Computational flow modeling enters the reactor engineering activity at this point. Despite the advantages, conventional chemical reaction engineering models will not be directly useful for understanding the influence of reactor hardware on reactor performance. For example, how the design of the distributor for dispersed phase affects the radial distribution of dispersed phase and thereby the reactor performance, will be difficult to predict without developing a detailed fluid dynamic model (CFM) of the reactor or without carrying out experiments on a scale model. The CFM-based approach will make valuable contributions at this stage by providing the required insight, by helping to devise the right kind of experiments and by allowing the screening of alternative configurations and by providing tools for extrapolations and scale-up. Of course, the whole process of reactor engineering is not sequential! All steps interact with and influence each other. The results obtained in laboratory experiments on hydrodynamics and residence time distribution (RTD) or from the computational flow model may demand changes and revisions in the earlier analysis and the whole process is iterated until a satisfactory solution emerges. In this book, we are particularly concerned with the application of computational flow modeling to obtain the relevant information about reactor engineering. Translating reactor engineering requirements to formulate suitable flow models and the use of such flow models for reactor engineering is illustrated here with the help of a few examples.

Before we discuss the examples, some general comments on CFM for reactor engineering will be useful. Computational flow models can be built either as 'learning' models or 'design' models. For 'design' models, which are expected to yield directly applicable design results, relating reactor engineering objectives to computational flow modeling objectives is relatively simple and straightforward. Some special types of reactors, such as chemical vapor deposition reactors, are designed directly based on a comprehensive computational flow model. Such comprehensive CFD models enable the reactor engineer to directly relate reactor hardware (and operating protocols) to reactor performance. In several other cases, however, it may be necessary to use computational flow models to assist the process of reactor engineering decision-making. In such cases, correct formulation of the flow problem plays a crucial role. Developing computational models to obtain the required information about the behavior of industrial chemical reactors is a complex task and requires specialized knowledge and approach.
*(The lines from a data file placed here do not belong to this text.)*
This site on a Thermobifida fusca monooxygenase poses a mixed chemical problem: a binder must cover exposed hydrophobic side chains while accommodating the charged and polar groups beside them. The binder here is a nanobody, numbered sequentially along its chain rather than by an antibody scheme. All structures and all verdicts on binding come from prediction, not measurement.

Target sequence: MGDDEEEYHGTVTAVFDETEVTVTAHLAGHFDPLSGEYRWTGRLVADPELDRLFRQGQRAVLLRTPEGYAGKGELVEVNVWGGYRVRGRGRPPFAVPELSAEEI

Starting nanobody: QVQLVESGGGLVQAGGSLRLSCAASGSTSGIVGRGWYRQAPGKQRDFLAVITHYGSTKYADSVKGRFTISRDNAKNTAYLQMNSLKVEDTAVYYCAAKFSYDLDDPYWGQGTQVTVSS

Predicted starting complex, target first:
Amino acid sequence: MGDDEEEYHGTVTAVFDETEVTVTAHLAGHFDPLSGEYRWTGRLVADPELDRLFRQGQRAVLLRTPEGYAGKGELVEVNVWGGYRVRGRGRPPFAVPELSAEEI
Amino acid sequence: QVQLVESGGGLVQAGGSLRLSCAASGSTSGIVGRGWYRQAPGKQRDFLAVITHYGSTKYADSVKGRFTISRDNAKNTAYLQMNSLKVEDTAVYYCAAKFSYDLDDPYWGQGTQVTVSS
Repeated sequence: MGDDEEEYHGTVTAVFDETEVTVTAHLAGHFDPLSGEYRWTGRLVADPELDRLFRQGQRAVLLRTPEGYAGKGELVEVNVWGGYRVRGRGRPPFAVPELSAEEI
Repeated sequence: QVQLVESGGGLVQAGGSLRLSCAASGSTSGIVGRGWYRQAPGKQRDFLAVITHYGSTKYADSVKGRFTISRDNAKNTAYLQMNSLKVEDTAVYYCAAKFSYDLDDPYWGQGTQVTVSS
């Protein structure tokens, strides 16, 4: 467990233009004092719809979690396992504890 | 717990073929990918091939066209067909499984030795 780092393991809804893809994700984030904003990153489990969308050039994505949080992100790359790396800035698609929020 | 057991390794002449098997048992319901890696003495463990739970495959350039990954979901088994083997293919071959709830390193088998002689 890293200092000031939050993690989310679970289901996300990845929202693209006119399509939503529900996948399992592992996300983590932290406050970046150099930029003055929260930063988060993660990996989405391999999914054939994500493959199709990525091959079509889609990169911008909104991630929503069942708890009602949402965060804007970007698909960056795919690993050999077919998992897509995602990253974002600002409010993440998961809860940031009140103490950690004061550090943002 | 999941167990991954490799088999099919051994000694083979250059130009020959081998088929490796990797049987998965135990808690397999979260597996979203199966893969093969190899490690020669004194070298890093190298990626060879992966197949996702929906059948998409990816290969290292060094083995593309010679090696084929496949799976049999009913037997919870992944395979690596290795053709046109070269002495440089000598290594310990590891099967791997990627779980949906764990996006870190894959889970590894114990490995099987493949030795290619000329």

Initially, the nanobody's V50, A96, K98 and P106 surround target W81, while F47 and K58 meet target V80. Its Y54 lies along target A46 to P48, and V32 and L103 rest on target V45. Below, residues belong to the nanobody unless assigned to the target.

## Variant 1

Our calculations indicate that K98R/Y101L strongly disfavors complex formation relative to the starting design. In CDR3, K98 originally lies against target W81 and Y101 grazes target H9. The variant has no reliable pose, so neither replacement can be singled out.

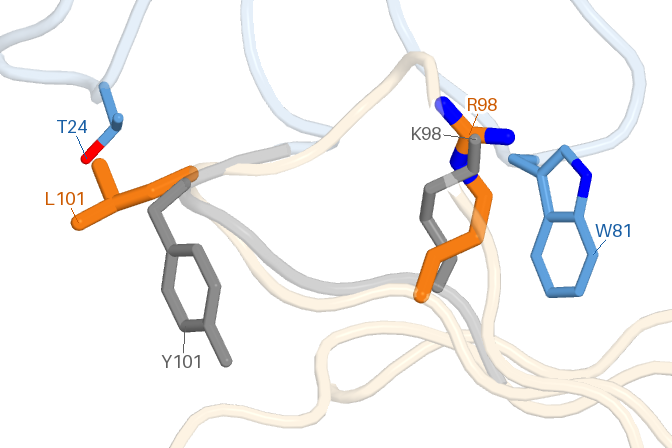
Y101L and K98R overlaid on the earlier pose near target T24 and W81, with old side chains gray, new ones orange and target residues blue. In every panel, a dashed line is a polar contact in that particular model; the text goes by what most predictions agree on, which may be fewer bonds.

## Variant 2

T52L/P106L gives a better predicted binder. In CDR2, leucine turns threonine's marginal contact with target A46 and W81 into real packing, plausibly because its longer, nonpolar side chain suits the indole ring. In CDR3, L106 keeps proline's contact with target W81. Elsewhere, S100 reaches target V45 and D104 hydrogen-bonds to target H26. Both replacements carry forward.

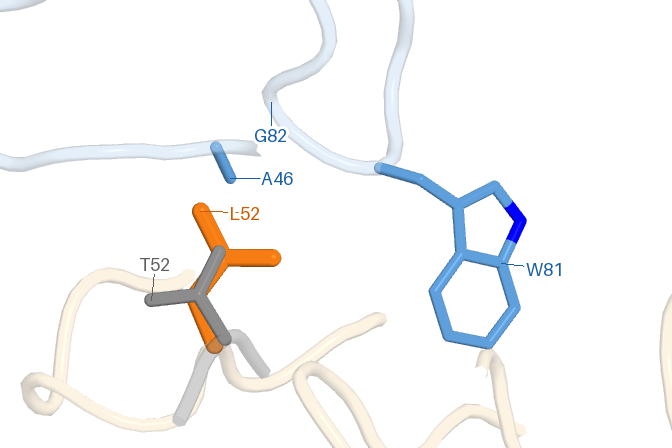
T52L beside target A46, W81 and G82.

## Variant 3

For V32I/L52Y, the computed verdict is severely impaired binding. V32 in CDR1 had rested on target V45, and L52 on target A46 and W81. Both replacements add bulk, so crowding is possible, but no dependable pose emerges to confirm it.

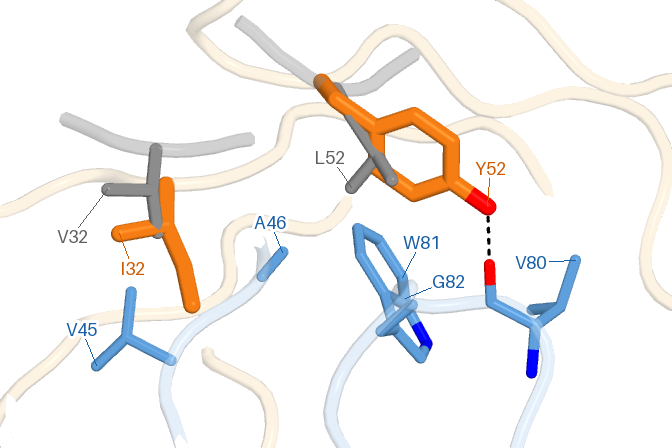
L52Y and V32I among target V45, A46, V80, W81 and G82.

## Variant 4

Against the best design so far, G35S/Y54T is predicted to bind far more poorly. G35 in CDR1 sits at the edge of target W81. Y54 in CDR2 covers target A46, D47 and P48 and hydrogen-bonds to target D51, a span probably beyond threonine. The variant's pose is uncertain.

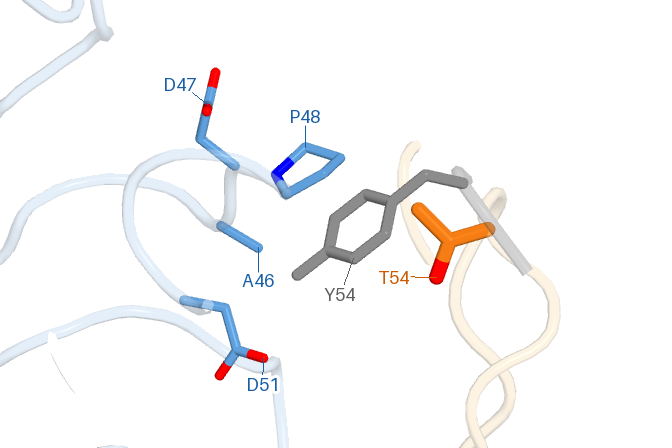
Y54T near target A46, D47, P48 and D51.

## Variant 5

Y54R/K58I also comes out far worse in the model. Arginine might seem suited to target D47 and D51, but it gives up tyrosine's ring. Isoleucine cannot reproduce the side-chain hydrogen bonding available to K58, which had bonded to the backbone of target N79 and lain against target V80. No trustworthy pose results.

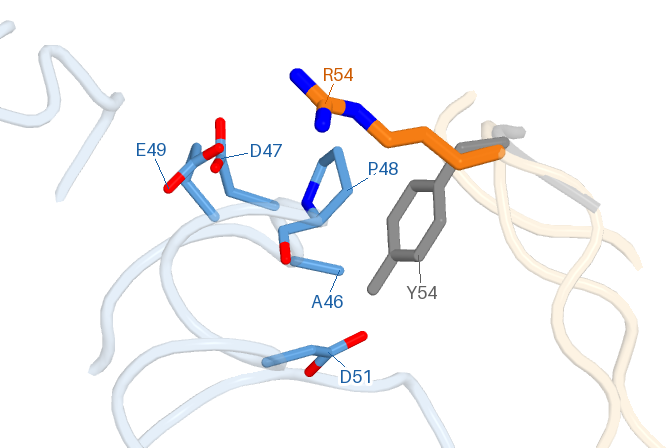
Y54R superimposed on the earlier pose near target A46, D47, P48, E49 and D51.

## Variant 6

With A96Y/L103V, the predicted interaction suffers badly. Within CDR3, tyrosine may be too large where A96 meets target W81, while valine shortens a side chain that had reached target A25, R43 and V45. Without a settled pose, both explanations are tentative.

Previous chapters have provided basic information about the elements of computational flow modeling. Part IV of this book contains separate chapters on three major reactor types, namely stirred reactors, bubble column reactors and flu-idized bed reactors. One chapter is included to cover miscellaneous reactors, along with fixed and trickle bed reactors. These chapters are designed to provide specialized knowledge pertinent to different reactor types, which will assist the reactor engineer wishing to develop reactor flow models. In this chapter, examples are discussed to illustrate the basic methodology and to relate results obtained from computational flow modeling to reactor engineering objectives.